The college offers a number of hands-on technology classes, on campus and online.

• Welding I (Welding 211): Students will be introduced to welding through safety procedures, environmental awareness, oxyacetylene welding, cutting, brazing and shielded metal-arc. Through the practice lab, they will develop the skills to produce high-quality gas welds and flame cuts. Instruction also includes proper preparation of equipment for all aspects of oxyacetylene welding and cutting. Shielded metal arc welding skills that students will learn include striking the arc, maintaining proper arc length, adjusting equipment and manipulating the electrode. This introductory course is part of a five-class sequence of welding classes offered by the college.

• Engine Performance I/Fuel & Ignition (AUTO 225): This automotive technology class will study engine-related subsystems that include ignition, fuel, cooling, starting and charging systems. Instruction will prepare students for Automotive Service Excellence (ASE) certification.

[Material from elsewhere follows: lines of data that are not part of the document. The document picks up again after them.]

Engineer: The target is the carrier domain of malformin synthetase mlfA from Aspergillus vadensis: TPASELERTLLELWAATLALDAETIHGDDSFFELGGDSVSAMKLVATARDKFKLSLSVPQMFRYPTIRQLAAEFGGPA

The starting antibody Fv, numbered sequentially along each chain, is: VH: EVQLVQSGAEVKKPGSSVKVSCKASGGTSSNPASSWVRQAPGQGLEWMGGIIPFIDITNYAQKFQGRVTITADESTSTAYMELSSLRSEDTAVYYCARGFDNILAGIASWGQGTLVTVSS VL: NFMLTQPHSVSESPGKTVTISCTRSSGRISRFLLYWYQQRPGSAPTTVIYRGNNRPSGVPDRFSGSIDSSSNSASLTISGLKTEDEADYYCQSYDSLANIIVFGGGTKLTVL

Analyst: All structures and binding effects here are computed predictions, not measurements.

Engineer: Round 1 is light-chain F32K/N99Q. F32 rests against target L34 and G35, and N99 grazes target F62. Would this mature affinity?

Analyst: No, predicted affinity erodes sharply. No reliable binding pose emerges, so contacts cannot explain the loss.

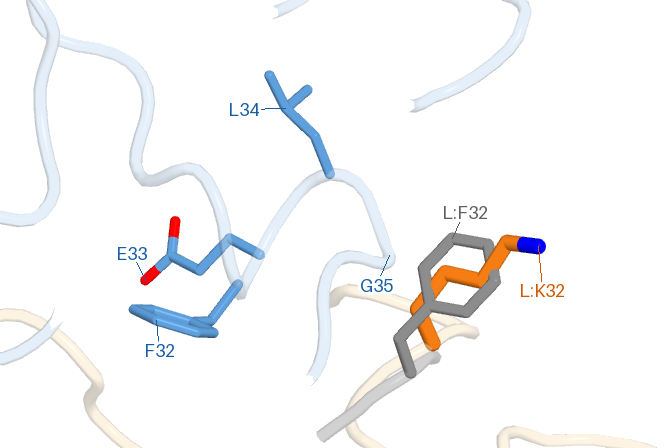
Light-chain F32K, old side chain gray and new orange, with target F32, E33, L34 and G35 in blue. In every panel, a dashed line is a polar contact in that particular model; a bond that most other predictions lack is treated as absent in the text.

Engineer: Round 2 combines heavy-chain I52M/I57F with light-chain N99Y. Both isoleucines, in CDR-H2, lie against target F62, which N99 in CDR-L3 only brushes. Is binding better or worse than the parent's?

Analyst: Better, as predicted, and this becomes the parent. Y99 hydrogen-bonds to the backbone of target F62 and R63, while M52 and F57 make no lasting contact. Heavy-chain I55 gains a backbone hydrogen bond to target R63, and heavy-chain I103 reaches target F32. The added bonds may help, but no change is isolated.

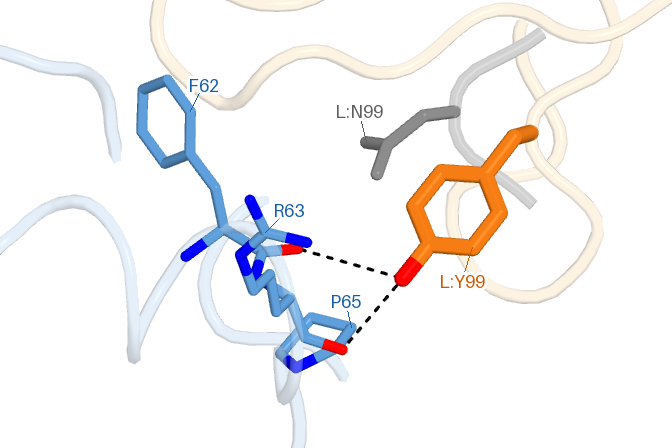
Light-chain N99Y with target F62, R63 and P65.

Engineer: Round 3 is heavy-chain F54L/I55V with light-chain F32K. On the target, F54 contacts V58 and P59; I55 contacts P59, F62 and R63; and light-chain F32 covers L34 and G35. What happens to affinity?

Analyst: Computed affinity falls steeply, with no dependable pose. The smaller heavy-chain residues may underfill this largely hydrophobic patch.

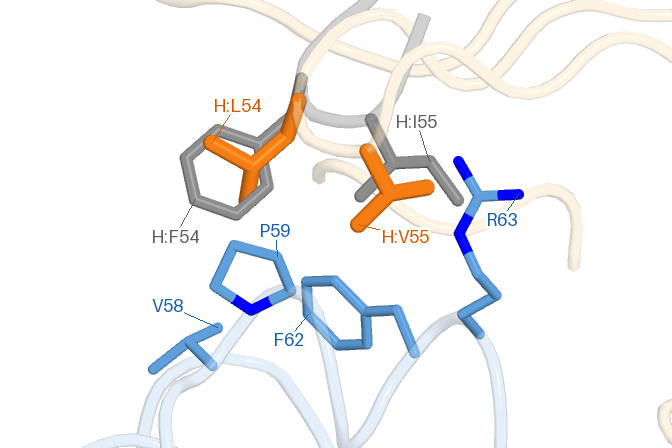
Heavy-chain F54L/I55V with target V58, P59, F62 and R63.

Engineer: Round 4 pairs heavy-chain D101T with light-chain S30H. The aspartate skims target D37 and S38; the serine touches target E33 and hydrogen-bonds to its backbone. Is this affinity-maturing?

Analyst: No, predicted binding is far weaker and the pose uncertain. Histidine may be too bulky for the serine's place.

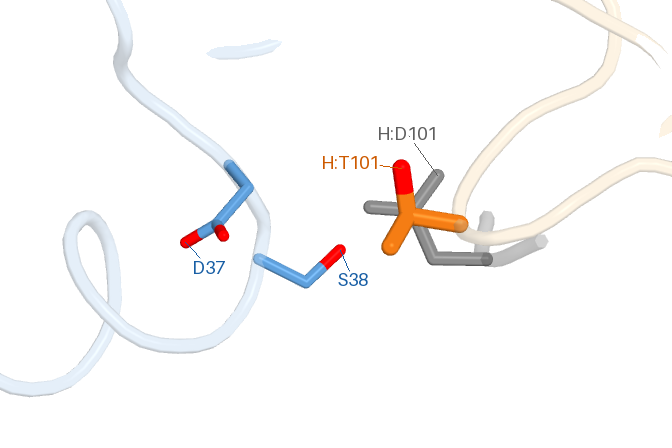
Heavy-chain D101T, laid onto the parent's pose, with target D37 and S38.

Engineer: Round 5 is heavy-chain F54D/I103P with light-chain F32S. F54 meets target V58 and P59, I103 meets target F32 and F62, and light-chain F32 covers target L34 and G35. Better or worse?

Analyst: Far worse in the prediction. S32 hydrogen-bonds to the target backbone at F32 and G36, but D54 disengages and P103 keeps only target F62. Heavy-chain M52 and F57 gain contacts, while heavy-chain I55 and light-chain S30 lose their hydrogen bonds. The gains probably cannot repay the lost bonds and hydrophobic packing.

• Applied Industrial Technology Online Classes: Those seeking skills that can lead to a job in the local industrial and manufacturing industries can complete a series of shorter courses online, in their own timeframe.

AIT 101 focuses on the fundamentals of Industrial Technology.

AIT 102 teaches how to work with measurement tools

AIT 103 introduces machine tool technology

AIT 201 allows students to work in pneumatic power technology.

• Organizational Behavior and Interpersonal Behavior (MGT 323): Prerequisite: admission to the Bachelor of Technology program in Construction Management, or consent of advisor

Examines behavioral influences that affect productivity, organizational effectiveness, and efficiency including: perception, motivation, decision-making, communication, leadership, organizational design, group behavior and coping with stress. Meets Tuesdays, 7-9:45 p.m.

• Changing Environments (MGT 462):

Prerequisite: admission to Bachelor of Technology program in Construction Management, or advisor consent.

Focuses on managing ethically in the changing cultural, economic, political, technological and global environments of business. Meets Thursdays 7-9:45 p.m.